[Dataset items]
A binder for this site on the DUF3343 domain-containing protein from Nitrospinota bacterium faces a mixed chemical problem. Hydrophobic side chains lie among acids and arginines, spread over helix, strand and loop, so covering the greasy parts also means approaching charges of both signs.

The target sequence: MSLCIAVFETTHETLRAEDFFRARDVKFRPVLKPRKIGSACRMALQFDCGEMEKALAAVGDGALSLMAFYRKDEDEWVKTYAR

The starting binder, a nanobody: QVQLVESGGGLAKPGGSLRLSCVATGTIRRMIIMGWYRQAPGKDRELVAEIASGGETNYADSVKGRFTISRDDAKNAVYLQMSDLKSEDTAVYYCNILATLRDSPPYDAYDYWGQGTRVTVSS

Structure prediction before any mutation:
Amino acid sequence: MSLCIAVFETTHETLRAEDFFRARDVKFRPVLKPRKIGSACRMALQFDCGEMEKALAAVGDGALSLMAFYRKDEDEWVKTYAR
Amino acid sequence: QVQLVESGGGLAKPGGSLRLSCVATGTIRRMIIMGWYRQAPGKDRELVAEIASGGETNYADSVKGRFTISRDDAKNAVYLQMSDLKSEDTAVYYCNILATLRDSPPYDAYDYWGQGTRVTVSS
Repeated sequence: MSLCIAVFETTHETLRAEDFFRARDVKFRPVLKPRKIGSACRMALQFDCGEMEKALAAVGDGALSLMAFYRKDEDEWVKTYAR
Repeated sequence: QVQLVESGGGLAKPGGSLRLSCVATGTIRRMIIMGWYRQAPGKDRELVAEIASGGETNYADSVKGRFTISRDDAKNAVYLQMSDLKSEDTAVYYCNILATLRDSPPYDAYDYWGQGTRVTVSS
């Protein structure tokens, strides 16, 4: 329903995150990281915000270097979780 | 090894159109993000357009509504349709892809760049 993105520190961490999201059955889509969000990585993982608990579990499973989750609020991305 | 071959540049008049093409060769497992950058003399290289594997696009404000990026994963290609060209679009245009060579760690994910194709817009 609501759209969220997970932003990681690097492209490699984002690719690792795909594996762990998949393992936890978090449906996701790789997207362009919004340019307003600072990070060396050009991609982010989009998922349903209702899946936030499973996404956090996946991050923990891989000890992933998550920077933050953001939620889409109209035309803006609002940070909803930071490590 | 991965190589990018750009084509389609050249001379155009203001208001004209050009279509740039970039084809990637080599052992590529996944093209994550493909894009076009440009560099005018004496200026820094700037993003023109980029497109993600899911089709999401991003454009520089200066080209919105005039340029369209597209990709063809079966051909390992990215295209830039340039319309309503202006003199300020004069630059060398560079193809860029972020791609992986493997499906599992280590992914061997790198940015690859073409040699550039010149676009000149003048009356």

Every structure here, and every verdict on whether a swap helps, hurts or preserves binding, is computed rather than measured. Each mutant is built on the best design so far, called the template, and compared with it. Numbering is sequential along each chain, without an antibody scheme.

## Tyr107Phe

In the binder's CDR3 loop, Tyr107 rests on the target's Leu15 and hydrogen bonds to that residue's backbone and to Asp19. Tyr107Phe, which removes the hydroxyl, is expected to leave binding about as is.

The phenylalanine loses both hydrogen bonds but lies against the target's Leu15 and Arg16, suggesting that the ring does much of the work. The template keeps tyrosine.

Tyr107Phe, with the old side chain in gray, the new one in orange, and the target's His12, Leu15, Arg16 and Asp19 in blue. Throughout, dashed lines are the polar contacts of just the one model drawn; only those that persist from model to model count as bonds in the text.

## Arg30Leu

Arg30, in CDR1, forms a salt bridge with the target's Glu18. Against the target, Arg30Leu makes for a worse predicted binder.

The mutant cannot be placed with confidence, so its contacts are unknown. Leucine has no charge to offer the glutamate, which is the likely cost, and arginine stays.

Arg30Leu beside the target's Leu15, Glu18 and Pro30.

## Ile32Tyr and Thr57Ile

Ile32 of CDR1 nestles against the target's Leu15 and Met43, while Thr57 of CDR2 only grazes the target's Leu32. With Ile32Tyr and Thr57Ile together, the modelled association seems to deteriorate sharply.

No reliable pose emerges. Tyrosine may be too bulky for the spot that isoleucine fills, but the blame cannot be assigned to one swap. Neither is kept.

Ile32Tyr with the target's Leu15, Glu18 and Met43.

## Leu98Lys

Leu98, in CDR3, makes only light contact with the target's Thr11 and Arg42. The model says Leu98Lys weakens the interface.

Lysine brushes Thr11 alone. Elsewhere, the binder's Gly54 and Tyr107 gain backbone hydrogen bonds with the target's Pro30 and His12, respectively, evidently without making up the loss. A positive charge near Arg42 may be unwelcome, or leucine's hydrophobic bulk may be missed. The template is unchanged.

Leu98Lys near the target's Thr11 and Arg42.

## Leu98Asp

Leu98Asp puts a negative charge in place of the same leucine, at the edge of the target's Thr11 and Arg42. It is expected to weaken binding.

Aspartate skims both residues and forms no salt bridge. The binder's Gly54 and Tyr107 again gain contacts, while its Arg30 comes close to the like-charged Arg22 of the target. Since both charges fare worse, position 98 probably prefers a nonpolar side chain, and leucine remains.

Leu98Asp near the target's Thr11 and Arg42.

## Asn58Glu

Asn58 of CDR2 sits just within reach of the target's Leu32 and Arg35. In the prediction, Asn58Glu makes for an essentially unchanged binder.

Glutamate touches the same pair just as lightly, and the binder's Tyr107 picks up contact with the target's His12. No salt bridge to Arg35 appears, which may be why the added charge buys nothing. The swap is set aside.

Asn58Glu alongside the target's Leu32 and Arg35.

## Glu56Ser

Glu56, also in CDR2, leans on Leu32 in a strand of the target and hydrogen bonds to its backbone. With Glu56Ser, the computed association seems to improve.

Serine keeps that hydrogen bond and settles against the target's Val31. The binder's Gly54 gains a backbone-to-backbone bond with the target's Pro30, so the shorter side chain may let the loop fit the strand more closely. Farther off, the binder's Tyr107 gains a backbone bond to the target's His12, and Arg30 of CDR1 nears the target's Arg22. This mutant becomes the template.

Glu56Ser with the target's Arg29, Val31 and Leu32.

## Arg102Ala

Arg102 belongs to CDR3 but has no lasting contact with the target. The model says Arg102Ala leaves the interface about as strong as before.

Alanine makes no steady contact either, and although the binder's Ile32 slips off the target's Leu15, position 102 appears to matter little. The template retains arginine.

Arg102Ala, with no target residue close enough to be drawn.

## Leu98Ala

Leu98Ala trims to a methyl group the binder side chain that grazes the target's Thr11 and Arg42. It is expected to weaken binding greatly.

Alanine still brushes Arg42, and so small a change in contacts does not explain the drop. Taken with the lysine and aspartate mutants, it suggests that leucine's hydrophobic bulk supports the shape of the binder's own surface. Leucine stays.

### What you have to do
An exact copy of the data is needed, running from its first line through the line that holds "Structure prediction before", and nothing beyond that.

### Output for this exercise
A binder for this site on the DUF3343 domain-containing protein from Nitrospinota bacterium faces a mixed chemical problem. Hydrophobic side chains lie among acids and arginines, spread over helix, strand and loop, so covering the greasy parts also means approaching charges of both signs.

The target sequence: MSLCIAVFETTHETLRAEDFFRARDVKFRPVLKPRKIGSACRMALQFDCGEMEKALAAVGDGALSLMAFYRKDEDEWVKTYAR

The starting binder, a nanobody: QVQLVESGGGLAKPGGSLRLSCVATGTIRRMIIMGWYRQAPGKDRELVAEIASGGETNYADSVKGRFTISRDDAKNAVYLQMSDLKSEDTAVYYCNILATLRDSPPYDAYDYWGQGTRVTVSS

Structure prediction before any mutation:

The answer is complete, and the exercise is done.